时, 墨者东郭先生将北适中山以干仕,策蹇驴,囊图书,夙行失道, 望尘惊悸。狼奄至, 引首顾曰:“先生岂有志于济物哉?昔毛宝放龟而得渡,随侯救蛇而获珠,龟蛇固弗灵于狼也。今日之事,何不使我得早处囊中, 以苟延残喘乎?异时倘得脱颖而出, 先生之恩, 生死而肉骨也,敢不努力以效龟蛇之诚!”先生曰:“嘻! 私汝狼以犯世卿,忤权贵,祸且不测,敢望报乎?然墨之道,兼爱为本,吾终当有以活汝, 脱有祸, 固所不辞也。”乃出图书, 空囊橐,徐徐焉实狼其中,前虞跋胡,后恐疐尾,三纳之而未克。徘徊容与,追者益近。狼请曰:“事急矣,先生果将揖逊救焚溺, 而鸣鸾避寇盗耶?惟先生速图!”乃跼蹐四足,引绳而束缚之, 下首至尾, 曲脊掩胡,猬缩蠖屈,蛇盘龟息, 以听命先生。先生如其指, 内狼于囊,遂括囊口。肩举驴上, 引避道左, 以待赵人之过。

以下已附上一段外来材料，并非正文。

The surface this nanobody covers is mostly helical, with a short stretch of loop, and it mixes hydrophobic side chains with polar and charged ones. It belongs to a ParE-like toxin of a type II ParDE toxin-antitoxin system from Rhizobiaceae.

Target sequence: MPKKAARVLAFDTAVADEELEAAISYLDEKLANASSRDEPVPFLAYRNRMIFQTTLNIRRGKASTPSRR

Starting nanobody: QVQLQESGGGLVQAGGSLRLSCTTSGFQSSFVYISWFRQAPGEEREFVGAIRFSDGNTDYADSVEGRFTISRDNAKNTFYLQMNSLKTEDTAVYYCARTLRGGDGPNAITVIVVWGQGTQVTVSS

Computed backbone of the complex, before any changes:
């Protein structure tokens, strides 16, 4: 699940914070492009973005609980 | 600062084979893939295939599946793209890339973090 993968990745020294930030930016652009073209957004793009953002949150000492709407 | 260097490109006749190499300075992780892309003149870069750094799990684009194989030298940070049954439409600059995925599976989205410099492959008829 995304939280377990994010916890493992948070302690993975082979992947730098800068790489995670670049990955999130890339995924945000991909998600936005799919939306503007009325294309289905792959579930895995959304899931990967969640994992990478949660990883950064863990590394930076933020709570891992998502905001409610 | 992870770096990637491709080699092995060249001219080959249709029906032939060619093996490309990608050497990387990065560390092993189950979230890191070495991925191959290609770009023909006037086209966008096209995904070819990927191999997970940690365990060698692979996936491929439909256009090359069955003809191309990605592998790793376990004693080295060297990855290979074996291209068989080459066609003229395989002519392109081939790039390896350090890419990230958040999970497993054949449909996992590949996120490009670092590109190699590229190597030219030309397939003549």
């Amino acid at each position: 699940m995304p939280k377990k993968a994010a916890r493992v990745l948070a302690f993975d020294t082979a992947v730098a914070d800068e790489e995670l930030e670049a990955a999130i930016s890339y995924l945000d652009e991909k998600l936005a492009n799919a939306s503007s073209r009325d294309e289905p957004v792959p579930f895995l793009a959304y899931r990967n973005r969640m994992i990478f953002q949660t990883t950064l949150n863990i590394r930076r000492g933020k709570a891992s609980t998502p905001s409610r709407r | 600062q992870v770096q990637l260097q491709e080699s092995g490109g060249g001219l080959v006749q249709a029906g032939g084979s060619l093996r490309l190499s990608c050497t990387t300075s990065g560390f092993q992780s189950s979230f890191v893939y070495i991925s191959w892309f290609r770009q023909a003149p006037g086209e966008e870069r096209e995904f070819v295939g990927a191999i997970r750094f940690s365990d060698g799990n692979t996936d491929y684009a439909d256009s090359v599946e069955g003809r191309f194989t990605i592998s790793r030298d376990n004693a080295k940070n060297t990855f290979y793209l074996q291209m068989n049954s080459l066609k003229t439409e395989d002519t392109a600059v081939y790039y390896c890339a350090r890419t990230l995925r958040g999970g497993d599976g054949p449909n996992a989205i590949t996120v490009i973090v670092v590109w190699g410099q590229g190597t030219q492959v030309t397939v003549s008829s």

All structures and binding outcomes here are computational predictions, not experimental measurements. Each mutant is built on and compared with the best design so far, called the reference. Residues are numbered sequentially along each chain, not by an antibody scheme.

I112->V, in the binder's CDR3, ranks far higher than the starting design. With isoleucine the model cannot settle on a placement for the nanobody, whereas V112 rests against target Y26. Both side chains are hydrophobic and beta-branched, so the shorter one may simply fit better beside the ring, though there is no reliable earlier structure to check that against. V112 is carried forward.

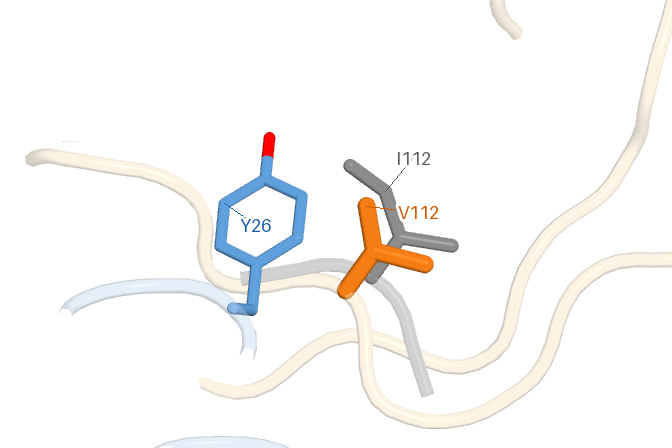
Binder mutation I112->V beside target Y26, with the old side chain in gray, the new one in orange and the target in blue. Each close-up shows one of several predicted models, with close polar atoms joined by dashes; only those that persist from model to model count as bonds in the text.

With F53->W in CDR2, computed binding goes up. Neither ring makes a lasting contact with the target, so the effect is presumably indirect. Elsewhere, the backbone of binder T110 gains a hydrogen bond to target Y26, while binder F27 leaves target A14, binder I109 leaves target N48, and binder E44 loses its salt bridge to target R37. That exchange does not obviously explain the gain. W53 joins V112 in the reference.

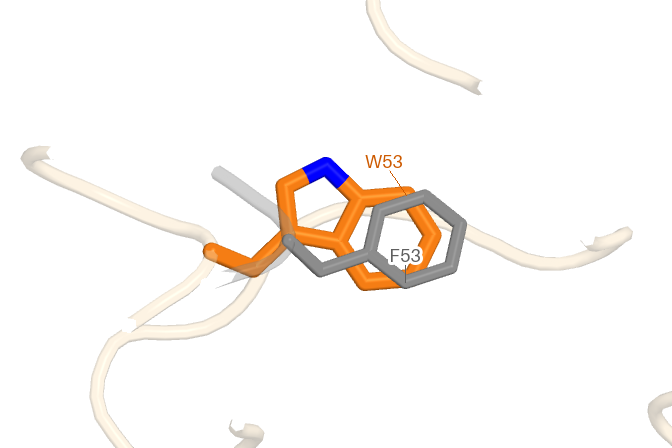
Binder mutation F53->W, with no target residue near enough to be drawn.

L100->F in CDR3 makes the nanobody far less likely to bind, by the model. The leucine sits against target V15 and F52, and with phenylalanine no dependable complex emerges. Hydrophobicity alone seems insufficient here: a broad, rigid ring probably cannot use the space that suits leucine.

已而简子至, 求狼弗得,盛怒,拔剑斩辕端示先生,骂曰:“敢讳狼方向者,有如此辕!”先生伏踬就地,匍匐以进,跽而言曰:“鄙人不慧,将有志于世,奔走遐方, 自迷正途, 又安能发狼踪以指示夫子之鹰犬也?然尝闻之:‘大道以多歧亡羊’。夫羊, 一童子可制之,如是其驯也, 尚以多歧而亡;狼非羊比, 而中山之歧可以亡羊者何限?乃区区循大道以求之,不几于守株缘木乎?况田猎, 虞人之所事也, 君请问诸皮冠。行道之人何罪哉?且鄙人虽愚,独不知夫狼乎?性贪而狠,党豺为虐。君能除之, 固当窥左足以效微劳, 又肯讳之而不言哉?”简子默然, 回车就道。先生亦驱驴兼程而进。
良久, 羽旄之影渐没,车马之音不闻。狼度简子之去已远,而作声囊中曰:“先生可留意矣。 出我囊,解我缚,拔矢我臂, 我将逝矣。”先生举手出狼,狼咆哮谓先生曰:“适为虞人逐,其来甚速,幸先生生我。我馁甚, 馁不得食, 亦终必亡而已。 与其饥死道路, 为群兽食, 毋宁毙于虞人, 以俎豆于贵家。先生既墨者,摩顶放踵, 思一利天下, 又何吝一躯啖我而全微命乎?”遂鼓吻奋爪, 以向先生。
先生仓卒以手搏之, 且搏且却, 引蔽驴后,便旋而走。狼终不得有加于先生,先生亦竭力拒,彼此俱倦, 隔驴喘息。先生曰:“狼负我! 狼负我!”狼曰:“吾非固欲负汝,天生汝辈, 固需吾辈食也。”相持既久, 日晷渐移。先生窃念:“天色向晚,狼复群至, 吾死矣夫!”因绐狼曰:“民俗, 事疑必询三老。 第行矣, 求三老而问之。 苟谓我当食, 即食;不可, 即已。”狼大喜, 即与偕行。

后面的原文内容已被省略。